Why the Polish election campaign has been so vicious

A knife’s-edge vote has turned into a sword fight

A diptych of Poland's Election hopefuls Donald Tusk and Mateusz Morawiecki.
image: Getty Images

ON OCTOBER 9TH Mateusz Morawiecki, Poland’s prime minister, and Donald Tusk, a former prime minister and the leader of the main opposition party, faced each other in a televised debate, six days before national elections. Four other candidates were on stage, but the two men paid them little heed. “I don’t know what they poured into your glass, you’re excited and aggressive,” snapped Mr Tusk. Mr Morawiecki accused his opponent’s party of selling off national treasures. “They’d sell our forests, the Baltic [Sea] and the Tatra [Mountains],” he claimed. Their exchange was representative of a campaign that has dripped vitriol. Both sides have accused the other of cronyism and treason, eagerly trading comparisons to Nazis and Soviets. Why has it been so nasty?

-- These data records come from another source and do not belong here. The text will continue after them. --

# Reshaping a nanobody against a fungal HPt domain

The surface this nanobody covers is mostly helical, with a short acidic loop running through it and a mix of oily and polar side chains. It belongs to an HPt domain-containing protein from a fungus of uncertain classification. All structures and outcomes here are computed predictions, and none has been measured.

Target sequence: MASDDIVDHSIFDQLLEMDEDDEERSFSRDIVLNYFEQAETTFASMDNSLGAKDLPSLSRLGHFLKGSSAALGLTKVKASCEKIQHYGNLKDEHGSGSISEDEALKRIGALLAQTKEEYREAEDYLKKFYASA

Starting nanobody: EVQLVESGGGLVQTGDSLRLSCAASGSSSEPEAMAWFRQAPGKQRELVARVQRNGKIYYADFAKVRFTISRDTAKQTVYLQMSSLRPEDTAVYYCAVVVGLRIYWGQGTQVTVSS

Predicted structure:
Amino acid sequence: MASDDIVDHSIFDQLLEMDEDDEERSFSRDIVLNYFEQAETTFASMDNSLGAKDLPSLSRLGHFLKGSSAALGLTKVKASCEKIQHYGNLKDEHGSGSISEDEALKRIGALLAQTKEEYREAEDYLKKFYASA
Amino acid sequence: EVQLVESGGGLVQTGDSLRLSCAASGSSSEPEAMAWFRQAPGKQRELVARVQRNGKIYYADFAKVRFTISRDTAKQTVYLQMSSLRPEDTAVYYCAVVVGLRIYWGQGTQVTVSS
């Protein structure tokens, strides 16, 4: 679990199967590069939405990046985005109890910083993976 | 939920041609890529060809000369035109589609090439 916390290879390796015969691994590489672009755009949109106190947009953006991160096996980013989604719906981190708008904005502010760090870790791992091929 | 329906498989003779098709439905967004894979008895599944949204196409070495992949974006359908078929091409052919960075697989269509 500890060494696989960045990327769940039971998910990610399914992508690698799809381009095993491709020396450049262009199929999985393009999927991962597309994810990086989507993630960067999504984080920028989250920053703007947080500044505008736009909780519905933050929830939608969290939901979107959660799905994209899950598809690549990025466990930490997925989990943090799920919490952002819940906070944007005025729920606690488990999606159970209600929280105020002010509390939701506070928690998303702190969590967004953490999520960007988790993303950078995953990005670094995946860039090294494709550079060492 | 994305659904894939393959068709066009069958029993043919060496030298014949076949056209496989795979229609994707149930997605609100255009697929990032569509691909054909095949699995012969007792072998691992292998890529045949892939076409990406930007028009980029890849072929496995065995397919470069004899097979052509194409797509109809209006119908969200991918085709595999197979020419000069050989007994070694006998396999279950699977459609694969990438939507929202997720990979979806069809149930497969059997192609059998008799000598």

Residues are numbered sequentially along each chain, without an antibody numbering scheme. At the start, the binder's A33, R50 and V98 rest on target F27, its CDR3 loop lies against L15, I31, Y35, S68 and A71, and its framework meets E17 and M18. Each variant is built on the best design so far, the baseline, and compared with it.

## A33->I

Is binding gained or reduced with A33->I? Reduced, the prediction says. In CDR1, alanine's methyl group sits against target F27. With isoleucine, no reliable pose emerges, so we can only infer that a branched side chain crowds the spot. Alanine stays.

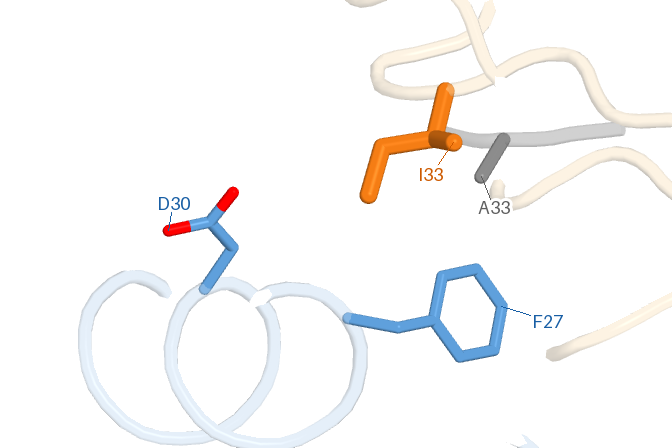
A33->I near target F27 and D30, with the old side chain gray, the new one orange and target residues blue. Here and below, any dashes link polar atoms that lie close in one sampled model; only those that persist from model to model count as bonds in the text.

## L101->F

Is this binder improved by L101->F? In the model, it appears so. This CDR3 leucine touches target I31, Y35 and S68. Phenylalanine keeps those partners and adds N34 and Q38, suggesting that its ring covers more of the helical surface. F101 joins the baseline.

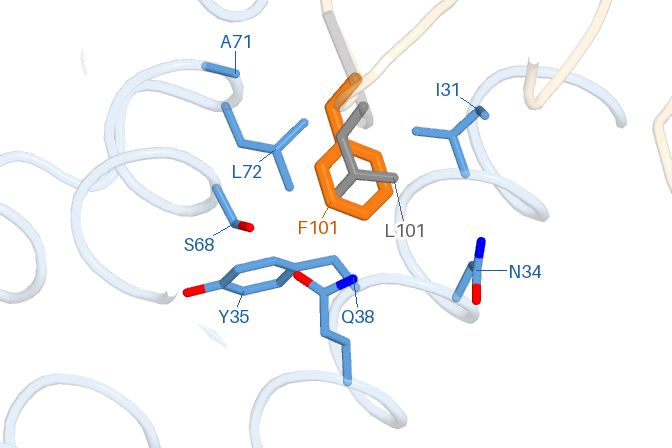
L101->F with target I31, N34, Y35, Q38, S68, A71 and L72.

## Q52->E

The election is a toss-up. Mr Morawiecki’s Law and Justice (PiS) party, which is polling at 36%, is poised to take the largest share of the vote. But to form a government it will need the support of others, and it is not clear that it will secure it. The far-right Confederation party, on 9%, could hold the balance of power. If the opposition does well it could forge a ruling coalition instead. Civic Coalition (KO), an alliance which includes Mr Tusk’s Civic Platform (PO) and several centrist and left-wing parties, is polling at around 30%. It would probably work with the Left and the Third Way, a centrist newcomer, each at 10%.

The stakes are unusually high. PiS has been in power for two terms—and no party has yet won a third consecutive stint in office. In the past eight years, Mr Morawiecki’s party has packed courts and filled public media with propaganda. Its assault on the rule of law led the European Commission to freeze billions of euros of pandemic funds earmarked for Poland. The opposition fears that another four years would allow PiS to turn Poland into an authoritarian state, and take it out of the EU. PO has promised to put ruling-party politicians in jail for theft and breaching the constitution.

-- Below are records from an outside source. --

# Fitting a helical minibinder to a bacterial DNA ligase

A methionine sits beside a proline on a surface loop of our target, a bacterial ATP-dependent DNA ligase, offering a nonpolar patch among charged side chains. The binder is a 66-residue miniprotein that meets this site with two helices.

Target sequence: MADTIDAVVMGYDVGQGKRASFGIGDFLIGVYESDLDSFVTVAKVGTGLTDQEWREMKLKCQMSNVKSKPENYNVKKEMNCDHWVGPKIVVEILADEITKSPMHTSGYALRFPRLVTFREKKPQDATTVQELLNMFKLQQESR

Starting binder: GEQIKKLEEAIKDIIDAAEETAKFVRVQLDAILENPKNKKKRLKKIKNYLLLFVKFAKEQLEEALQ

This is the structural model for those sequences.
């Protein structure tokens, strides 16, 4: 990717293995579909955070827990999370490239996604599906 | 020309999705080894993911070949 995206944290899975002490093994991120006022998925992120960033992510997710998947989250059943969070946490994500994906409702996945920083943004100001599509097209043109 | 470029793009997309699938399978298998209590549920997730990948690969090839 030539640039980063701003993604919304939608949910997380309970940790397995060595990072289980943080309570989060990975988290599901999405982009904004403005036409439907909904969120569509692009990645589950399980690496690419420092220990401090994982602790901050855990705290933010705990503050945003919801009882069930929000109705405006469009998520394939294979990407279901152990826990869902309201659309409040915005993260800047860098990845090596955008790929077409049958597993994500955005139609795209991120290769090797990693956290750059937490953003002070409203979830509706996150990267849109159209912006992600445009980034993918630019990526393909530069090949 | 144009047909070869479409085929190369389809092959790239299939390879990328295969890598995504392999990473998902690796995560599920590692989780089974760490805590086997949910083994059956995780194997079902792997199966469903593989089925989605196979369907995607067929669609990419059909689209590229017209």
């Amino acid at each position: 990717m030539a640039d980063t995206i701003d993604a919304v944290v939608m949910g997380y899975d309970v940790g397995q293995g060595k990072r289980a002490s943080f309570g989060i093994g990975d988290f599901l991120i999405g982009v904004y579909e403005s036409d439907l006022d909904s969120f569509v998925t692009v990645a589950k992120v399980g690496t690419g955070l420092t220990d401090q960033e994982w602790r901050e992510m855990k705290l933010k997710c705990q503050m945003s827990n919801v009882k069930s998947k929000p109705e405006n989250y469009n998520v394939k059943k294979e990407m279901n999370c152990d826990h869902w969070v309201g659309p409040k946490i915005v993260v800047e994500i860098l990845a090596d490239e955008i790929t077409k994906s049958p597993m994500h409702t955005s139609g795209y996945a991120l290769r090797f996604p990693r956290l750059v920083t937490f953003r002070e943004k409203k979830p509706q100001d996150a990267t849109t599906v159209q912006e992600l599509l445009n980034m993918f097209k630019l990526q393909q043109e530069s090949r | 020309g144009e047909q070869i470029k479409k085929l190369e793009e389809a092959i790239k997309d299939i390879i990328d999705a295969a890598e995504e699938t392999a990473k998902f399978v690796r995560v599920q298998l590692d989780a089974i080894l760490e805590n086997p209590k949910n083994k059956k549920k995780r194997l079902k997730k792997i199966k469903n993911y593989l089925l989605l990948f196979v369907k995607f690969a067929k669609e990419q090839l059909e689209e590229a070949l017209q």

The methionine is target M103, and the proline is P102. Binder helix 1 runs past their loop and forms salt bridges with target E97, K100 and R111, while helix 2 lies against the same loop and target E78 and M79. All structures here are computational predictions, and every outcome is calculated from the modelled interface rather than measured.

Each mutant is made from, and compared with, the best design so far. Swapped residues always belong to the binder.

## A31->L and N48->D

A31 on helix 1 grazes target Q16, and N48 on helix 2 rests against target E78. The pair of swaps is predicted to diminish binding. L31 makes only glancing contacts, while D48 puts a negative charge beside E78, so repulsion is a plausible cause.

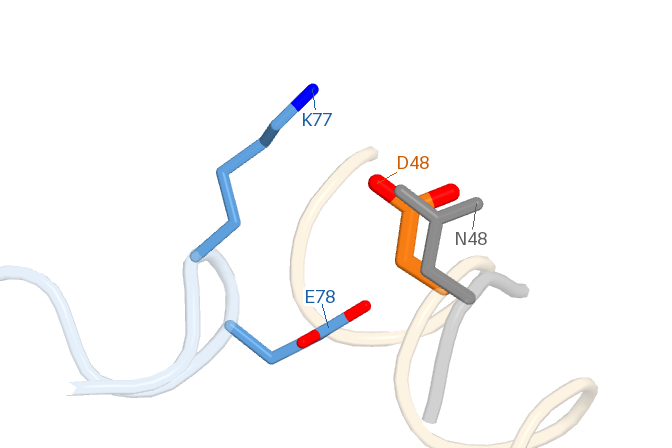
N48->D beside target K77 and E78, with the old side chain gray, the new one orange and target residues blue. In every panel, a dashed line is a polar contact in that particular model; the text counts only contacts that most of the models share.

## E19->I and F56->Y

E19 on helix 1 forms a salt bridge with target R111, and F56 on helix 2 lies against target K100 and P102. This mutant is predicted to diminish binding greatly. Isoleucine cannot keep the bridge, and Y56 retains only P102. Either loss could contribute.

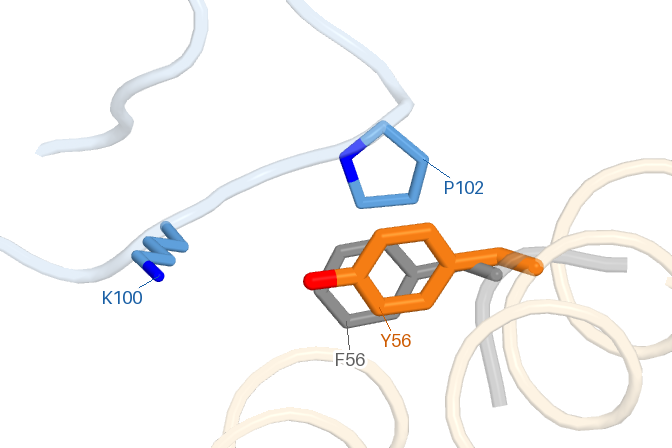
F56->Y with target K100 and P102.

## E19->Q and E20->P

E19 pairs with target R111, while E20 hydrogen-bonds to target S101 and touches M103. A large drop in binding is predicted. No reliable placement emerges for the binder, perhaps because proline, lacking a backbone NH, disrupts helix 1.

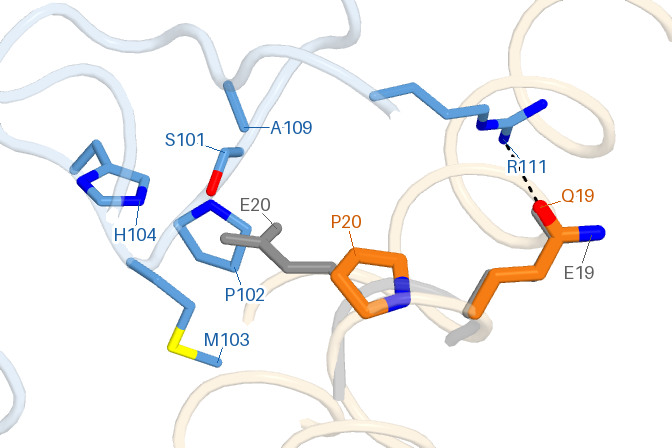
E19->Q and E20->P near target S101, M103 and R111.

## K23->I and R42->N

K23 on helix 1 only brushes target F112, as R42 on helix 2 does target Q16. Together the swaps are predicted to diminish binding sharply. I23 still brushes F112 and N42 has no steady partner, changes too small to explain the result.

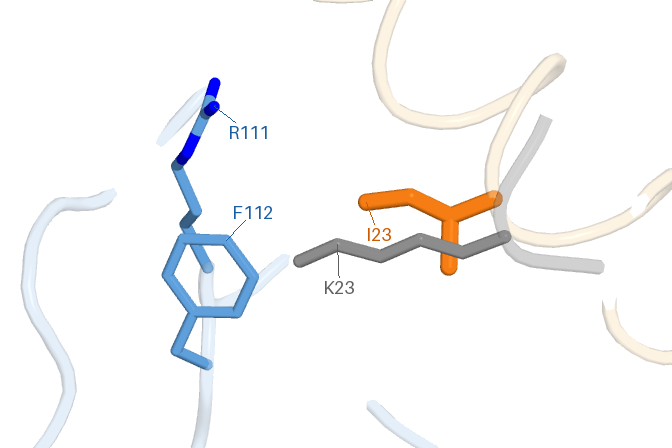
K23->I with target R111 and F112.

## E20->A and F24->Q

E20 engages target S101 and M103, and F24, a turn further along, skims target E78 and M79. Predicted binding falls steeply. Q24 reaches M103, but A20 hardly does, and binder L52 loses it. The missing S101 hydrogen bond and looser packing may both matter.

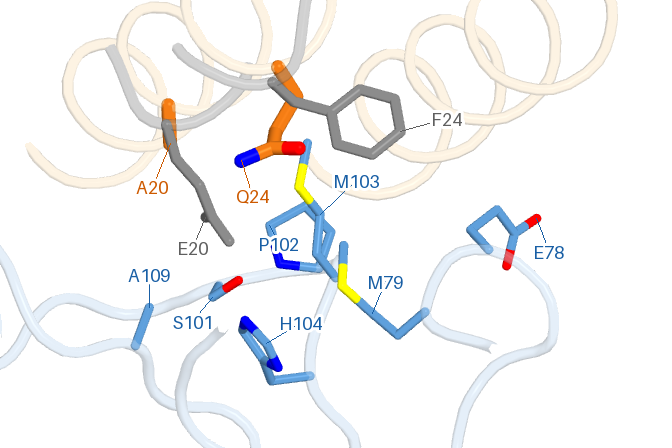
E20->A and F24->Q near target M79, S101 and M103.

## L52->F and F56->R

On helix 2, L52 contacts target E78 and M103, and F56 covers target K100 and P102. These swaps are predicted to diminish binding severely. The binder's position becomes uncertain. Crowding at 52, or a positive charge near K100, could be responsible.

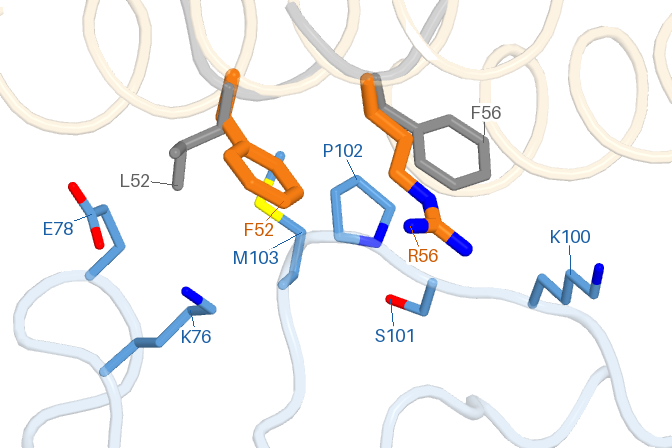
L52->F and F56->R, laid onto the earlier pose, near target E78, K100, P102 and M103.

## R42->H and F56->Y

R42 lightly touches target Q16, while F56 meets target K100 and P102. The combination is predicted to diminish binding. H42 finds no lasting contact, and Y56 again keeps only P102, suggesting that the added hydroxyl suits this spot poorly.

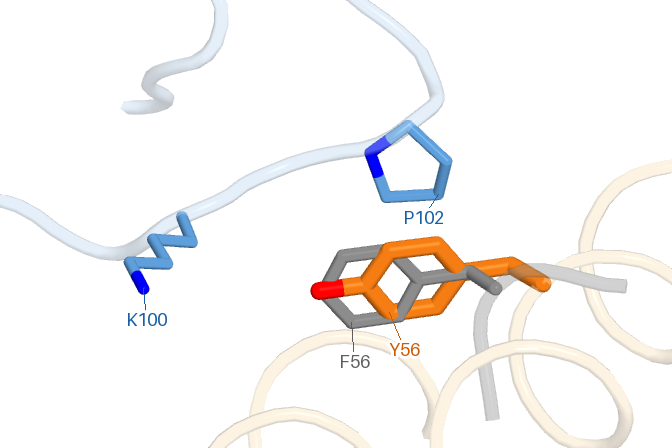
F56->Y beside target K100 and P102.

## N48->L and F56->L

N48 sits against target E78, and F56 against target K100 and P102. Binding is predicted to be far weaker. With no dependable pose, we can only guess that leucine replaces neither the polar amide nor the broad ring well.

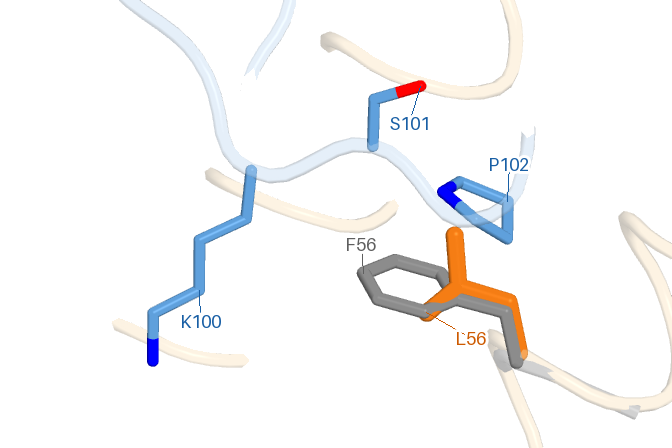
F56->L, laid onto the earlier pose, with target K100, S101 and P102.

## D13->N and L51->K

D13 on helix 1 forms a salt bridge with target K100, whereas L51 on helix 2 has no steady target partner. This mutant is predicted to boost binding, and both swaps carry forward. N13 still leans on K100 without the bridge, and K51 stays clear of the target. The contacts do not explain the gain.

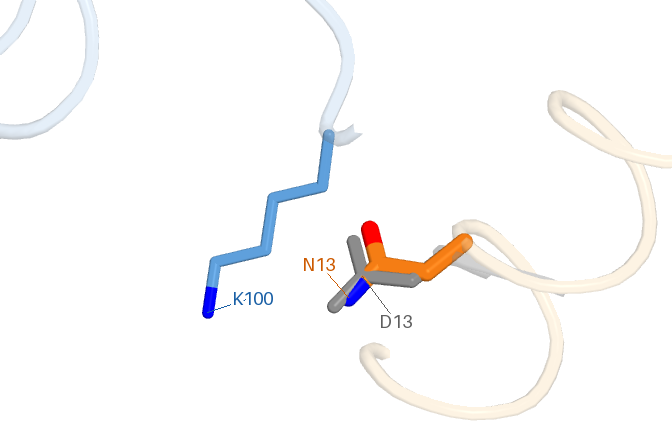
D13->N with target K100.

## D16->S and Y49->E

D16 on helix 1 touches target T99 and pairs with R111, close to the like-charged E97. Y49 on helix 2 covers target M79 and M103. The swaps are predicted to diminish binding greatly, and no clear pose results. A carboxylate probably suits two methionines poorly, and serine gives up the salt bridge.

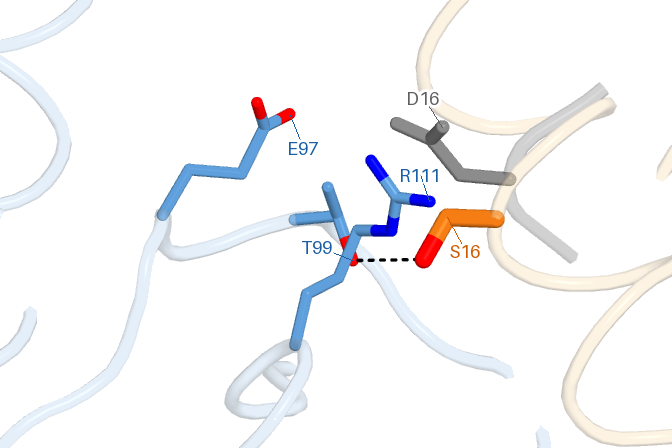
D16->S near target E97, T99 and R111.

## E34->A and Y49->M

In such a close race, turnout will be a deciding factor. PiS needs to motivate voters in its rural strongholds, where turnout tends to be lower than in cities—57% compared with 64% at the previous election in 2019. To do so it has presented an opposition victory as a doomsday scenario that might lead to an increase in the retirement age (which PiS lowered) and cuts to benefits (which PiS has doled out generously). It has used the state broadcaster, TVP, to launch relentless personal attacks on Donald Tusk, a former president of the European Council. Mr Tusk’s German heritage is played up. He is portrayed, with scant evidence, as plotting with European bureaucrats, German and even Russian leaders to undermine Poland’s independence. Meanwhile the opposition hopes that mudslinging by both sides might deter wavering PiS voters: those already repulsed by the nastiness of politics might not show up at the polls.

But the hostility is not just for show: this election really is personal. Mr Morawiecki worked for Mr Tusk as an economic adviser from 2010 until 2012. (“I won’t have advisers like this again,” gibed Mr Tusk during this week’s debate.) And the hatred between Mr Tusk and Jaroslaw Kaczynski, the leader of PiS and a former prime minister, runs much deeper. Their feud is almost as old as modern Poland and has come to define much of its politics. Mr Kaczynski has long argued that the country’s transition out of communism in the 1990s unfairly vested power and money in the hands of liberal big-city elites, represented by Mr Tusk. He also blames his rival for a plane crash in 2010 that killed his twin brother Lech, then Poland’s president, although official investigations have cleared Mr Tusk of responsibility. At a rally in August, Mr Kaczynski described his opponent as “pure evil”. This year’s vote may be their last chance to settle scores. Mr Tusk is 66, Mr Kaczynski 74—and a new generation of voters is tired of their duelling.